According to a Florida state prosecutor’s report that cleared an FBI agent of wrongdoing, Mr. Todashev was killed by the agent after a five hour interview in a hot Orlando apartment, and after Todashev attacked the agent and a police officer with a “pole of some kind.”
It’s not clear whether Todashev was in official FBI custody at the time of his death, but he had begun to write a confession to his role in the triple homicide and was not handcuffed. The report on the shooting, however, suggests that Todashev became agitated as it became clear that he may be facing arrest and prison time. The report also said Todashev had a chance to flee the apartment, but instead chose to fight.
Todashev’s father, meanwhile, says he believes the FBI tortured and killed his son in order to cover up the agency’s involvement. Todashev’s friends have told reports that FBI agents hounded Todashev constantly after the marathon bombing.

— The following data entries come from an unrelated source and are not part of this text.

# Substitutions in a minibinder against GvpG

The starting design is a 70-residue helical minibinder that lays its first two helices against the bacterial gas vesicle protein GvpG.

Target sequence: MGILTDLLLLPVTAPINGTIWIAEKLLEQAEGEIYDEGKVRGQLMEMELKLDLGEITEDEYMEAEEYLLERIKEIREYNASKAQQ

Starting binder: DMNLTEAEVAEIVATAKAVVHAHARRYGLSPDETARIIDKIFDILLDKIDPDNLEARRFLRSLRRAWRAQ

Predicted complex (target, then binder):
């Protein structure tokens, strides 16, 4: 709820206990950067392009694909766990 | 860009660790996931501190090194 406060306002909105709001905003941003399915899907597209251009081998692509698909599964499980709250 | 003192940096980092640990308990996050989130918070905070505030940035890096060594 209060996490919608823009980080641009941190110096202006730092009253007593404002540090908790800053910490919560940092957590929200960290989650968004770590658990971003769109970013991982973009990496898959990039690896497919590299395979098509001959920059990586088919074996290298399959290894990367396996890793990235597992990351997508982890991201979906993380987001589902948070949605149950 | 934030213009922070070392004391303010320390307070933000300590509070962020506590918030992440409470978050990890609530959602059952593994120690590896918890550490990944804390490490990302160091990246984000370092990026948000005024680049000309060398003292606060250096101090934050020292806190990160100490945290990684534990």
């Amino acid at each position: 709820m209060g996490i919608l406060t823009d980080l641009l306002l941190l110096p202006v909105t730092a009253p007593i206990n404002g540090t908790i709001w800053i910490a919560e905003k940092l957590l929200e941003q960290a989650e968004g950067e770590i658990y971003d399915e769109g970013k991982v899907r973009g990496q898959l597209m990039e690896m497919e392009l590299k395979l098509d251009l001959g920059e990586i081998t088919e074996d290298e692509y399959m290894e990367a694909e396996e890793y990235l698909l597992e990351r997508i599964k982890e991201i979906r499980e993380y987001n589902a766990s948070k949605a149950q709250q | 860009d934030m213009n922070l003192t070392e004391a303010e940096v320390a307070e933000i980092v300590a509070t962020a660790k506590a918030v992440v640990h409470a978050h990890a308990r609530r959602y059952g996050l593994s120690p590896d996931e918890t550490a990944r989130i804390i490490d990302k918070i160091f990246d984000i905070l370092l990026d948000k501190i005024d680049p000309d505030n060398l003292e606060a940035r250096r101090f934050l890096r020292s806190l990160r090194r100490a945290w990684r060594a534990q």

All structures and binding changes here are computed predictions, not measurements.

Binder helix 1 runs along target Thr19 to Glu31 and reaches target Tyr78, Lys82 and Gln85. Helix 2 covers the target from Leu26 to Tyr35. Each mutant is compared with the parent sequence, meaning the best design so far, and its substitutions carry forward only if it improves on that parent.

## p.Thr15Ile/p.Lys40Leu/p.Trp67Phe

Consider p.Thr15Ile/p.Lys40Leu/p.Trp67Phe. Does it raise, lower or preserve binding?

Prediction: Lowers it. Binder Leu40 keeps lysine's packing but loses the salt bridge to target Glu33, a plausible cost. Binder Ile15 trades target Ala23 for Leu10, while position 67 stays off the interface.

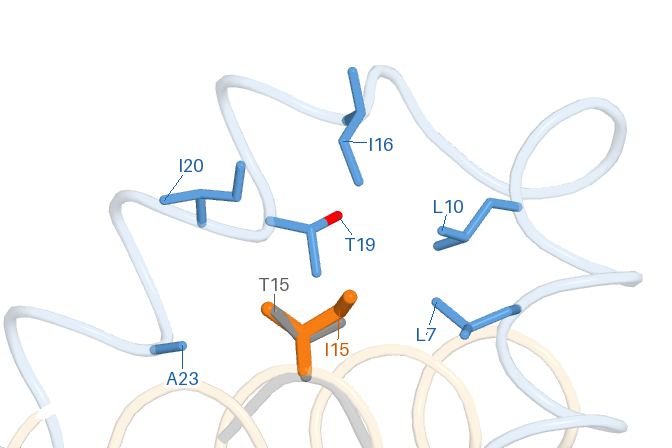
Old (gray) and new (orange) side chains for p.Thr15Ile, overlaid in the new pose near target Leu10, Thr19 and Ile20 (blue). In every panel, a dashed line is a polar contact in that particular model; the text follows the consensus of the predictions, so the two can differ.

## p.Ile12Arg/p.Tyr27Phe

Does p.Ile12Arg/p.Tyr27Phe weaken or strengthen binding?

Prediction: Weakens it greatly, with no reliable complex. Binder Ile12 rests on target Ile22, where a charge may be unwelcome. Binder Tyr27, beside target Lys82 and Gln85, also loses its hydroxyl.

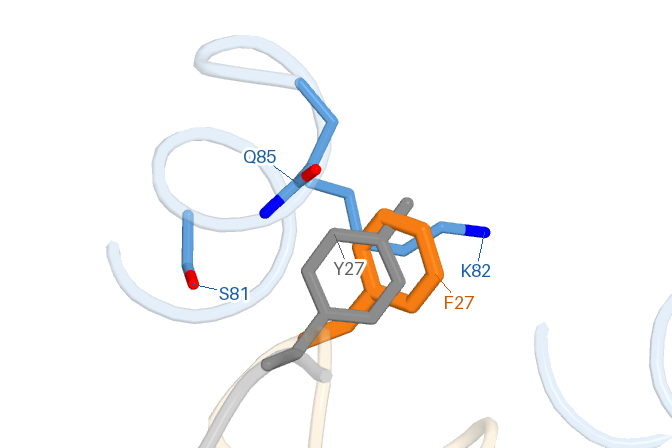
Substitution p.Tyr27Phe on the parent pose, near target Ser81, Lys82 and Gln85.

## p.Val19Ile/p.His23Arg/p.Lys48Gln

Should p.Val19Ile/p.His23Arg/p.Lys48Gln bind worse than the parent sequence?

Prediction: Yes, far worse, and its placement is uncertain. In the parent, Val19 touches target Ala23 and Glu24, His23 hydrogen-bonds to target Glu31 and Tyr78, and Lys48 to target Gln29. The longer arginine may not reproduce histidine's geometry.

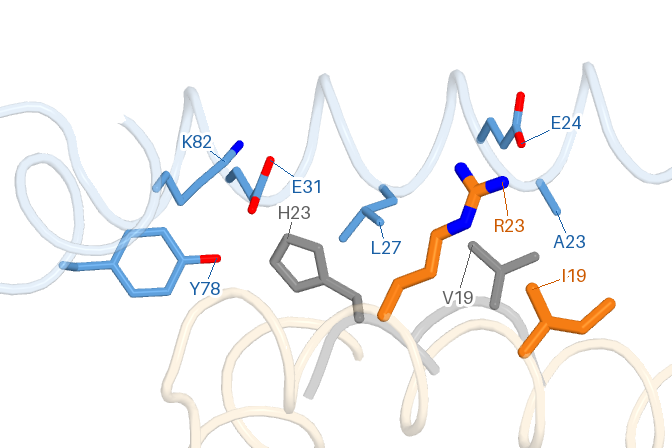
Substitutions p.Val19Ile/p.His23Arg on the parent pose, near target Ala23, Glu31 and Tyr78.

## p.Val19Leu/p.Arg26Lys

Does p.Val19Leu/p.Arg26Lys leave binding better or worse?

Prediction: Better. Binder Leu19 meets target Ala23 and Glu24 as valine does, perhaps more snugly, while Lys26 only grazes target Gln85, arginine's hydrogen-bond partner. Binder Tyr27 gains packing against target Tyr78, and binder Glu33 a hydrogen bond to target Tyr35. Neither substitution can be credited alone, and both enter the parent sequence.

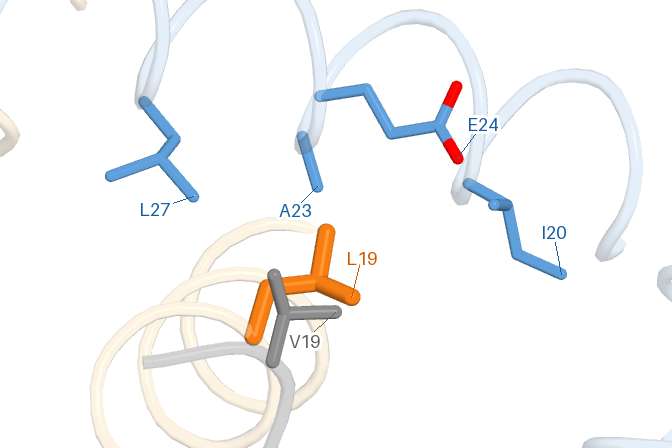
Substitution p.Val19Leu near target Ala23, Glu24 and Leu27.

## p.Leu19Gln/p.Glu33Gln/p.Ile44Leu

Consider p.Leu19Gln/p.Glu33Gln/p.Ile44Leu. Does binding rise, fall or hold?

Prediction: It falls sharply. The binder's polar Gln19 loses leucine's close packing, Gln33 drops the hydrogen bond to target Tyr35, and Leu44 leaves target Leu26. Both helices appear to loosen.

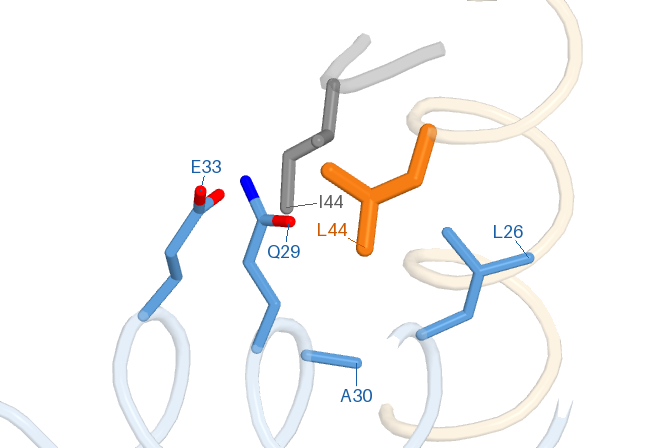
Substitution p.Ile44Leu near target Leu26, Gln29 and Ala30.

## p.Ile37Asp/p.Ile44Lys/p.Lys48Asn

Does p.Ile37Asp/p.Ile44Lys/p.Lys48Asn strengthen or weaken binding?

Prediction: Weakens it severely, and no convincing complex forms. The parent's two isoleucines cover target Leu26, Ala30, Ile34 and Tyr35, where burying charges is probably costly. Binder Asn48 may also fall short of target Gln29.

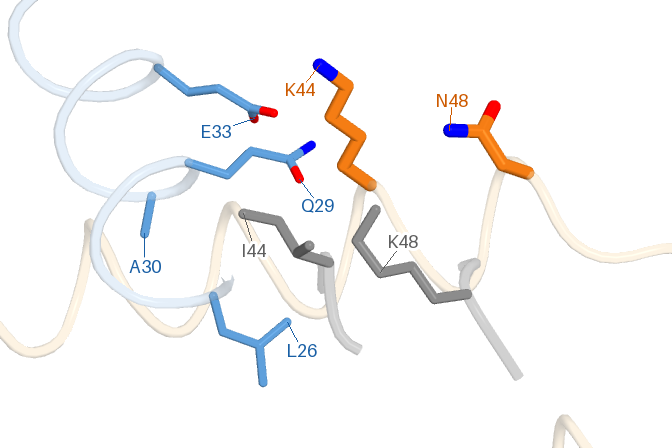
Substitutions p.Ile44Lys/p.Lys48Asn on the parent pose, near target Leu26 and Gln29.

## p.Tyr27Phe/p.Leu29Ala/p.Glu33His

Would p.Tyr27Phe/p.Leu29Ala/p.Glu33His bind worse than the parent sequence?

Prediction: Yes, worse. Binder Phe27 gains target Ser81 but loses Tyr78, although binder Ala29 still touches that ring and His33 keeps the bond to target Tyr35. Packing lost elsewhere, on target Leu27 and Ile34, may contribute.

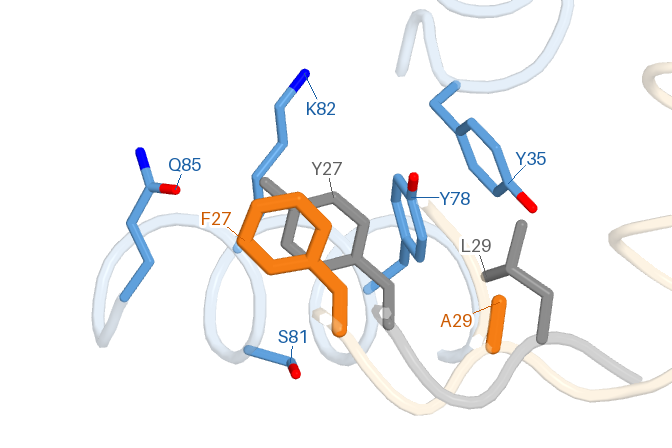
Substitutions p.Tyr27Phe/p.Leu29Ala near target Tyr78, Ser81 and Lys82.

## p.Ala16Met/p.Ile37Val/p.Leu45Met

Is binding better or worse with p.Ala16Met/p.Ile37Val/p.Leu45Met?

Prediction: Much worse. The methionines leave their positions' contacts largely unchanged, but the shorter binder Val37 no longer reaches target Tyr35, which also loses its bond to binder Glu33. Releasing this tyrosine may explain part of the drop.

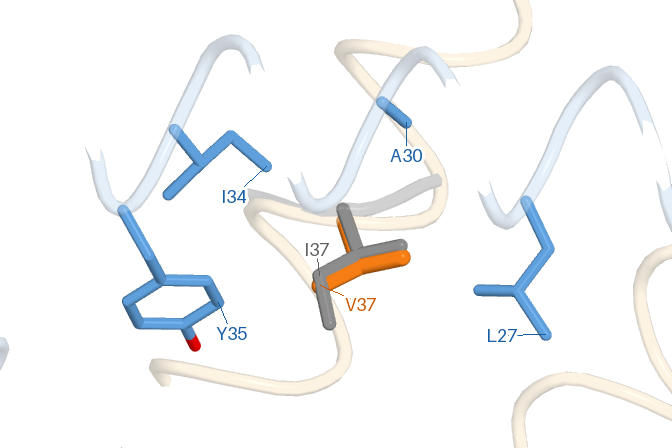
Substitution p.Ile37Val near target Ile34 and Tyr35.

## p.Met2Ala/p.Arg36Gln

Since the terrorist attacks of 9/11, the Bureau has stepped up surveillance of specific racial, ethnic and religious communities, including the use of informants. The tactics have led to dozens of foiled attacks, but has also left the Bureau open to charges of entrapment, not to mention assorted Internet conspiracy theories.
Part of those post-9/11 tactics are the use of “voluntary interviews … often encouraging interviewees to serve as informants in their communities,” writes the American Civil Liberties Union.
In a report last week, the House Committee on Homeland Security suggested that missed leads and failures to connect dots may have kept agents from foiling the marathon attack. But Congress did not assign any specific blame or fault to any of the country’s intelligence agencies, including the FBI, for failure to stop the bombings.